Vicki’s Silver Tooth
Vicki’s preteen years were marred when Steve, playing caroms, made a wild and crazy shot and knocked out her front tooth with the tip of his pool cue.  The dentist temporarily replaced the broken tooth with a silver version, and, while we brothers claimed it looked cool, Vicki said it was about the worst thing that could ever happen to a young girl.  

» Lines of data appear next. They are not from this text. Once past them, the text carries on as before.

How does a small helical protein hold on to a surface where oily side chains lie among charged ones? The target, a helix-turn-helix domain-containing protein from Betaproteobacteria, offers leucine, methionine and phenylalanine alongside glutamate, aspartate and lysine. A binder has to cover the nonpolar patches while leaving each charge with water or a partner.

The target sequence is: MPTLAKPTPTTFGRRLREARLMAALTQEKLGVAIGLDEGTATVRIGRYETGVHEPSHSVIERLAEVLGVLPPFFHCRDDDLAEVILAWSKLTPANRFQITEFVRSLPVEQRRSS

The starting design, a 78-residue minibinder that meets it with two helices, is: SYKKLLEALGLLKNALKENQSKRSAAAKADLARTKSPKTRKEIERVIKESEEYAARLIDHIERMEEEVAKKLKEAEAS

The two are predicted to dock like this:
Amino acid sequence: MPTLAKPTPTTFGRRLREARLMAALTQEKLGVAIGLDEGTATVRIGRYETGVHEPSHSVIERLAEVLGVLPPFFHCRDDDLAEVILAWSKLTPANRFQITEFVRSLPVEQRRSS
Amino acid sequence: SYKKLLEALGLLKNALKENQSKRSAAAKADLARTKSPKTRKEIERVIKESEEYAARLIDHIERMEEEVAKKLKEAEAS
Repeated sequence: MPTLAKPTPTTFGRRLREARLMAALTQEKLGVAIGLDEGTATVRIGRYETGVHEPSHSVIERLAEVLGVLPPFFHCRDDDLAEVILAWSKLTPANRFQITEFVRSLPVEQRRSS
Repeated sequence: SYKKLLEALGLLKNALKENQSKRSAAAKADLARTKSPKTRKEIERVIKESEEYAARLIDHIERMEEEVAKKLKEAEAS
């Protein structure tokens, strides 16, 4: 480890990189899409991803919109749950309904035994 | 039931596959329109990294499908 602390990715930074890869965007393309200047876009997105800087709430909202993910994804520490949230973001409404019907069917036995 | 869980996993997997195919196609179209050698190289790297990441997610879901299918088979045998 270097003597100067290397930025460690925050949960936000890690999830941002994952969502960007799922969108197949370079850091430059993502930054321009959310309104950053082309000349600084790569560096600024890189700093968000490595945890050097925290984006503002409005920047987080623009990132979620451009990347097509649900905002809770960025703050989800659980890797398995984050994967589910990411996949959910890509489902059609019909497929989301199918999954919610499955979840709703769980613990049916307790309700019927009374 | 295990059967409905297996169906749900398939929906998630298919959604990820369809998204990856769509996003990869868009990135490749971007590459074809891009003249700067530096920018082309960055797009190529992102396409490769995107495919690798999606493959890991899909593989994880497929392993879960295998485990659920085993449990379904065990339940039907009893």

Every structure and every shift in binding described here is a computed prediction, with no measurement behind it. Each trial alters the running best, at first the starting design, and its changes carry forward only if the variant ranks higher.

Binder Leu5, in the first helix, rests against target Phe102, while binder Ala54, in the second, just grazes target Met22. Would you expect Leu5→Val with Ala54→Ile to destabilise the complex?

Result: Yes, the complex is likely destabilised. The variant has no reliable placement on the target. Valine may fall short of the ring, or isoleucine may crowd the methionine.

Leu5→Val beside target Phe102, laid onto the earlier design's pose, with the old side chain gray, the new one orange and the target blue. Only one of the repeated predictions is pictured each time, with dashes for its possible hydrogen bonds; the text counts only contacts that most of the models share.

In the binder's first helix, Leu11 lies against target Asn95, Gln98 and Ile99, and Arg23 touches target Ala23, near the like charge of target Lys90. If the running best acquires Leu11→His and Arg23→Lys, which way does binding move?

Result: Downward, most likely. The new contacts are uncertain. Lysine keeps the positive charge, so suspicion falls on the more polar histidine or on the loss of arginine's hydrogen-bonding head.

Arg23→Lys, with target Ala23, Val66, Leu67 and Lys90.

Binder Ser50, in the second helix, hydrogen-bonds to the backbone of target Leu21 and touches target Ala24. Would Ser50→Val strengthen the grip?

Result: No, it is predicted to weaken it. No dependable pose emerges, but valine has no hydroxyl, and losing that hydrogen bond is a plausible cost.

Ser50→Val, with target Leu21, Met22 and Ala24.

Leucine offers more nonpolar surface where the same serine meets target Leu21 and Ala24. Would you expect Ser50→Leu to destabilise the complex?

The Cousins at Xmas (circa 1952)
Each Christmas our extended family would gather at our house on the Menominee River, and we would exchange presents and celebrate with our cousins.  From the left: my cousins Thor L. and Johnny Buscher, my brother Peter, me in the Santa suit holding Annie Buscher, and my siblings Steve and Vicki.  

* * *

G-Mail Comments
-Linda C (8-3): Great pictures, and memories I would suppose.  Your parents were brave to raise the children so close to the river! 
-Gayle C-L (8-2):  So Beautiful...  Thank you for the beautiful pictures....
Hope all is well.  I've been very busy w work... That's a good thing but difficult to enjoy the summer..  Lots of love.... G


1 comment:

  1. As the eldest in our respective families and each being separated from our siblings by an almost identical number of years, David's Menominee memories are also my childhood memories. It hardly seems possible that much of it was almost 3/4 of a century ago! Familiar as Vic's photos are, I don't think I had previously seen the particular O'Hara family photo that is included in this post. Thanks for the memories, Dave!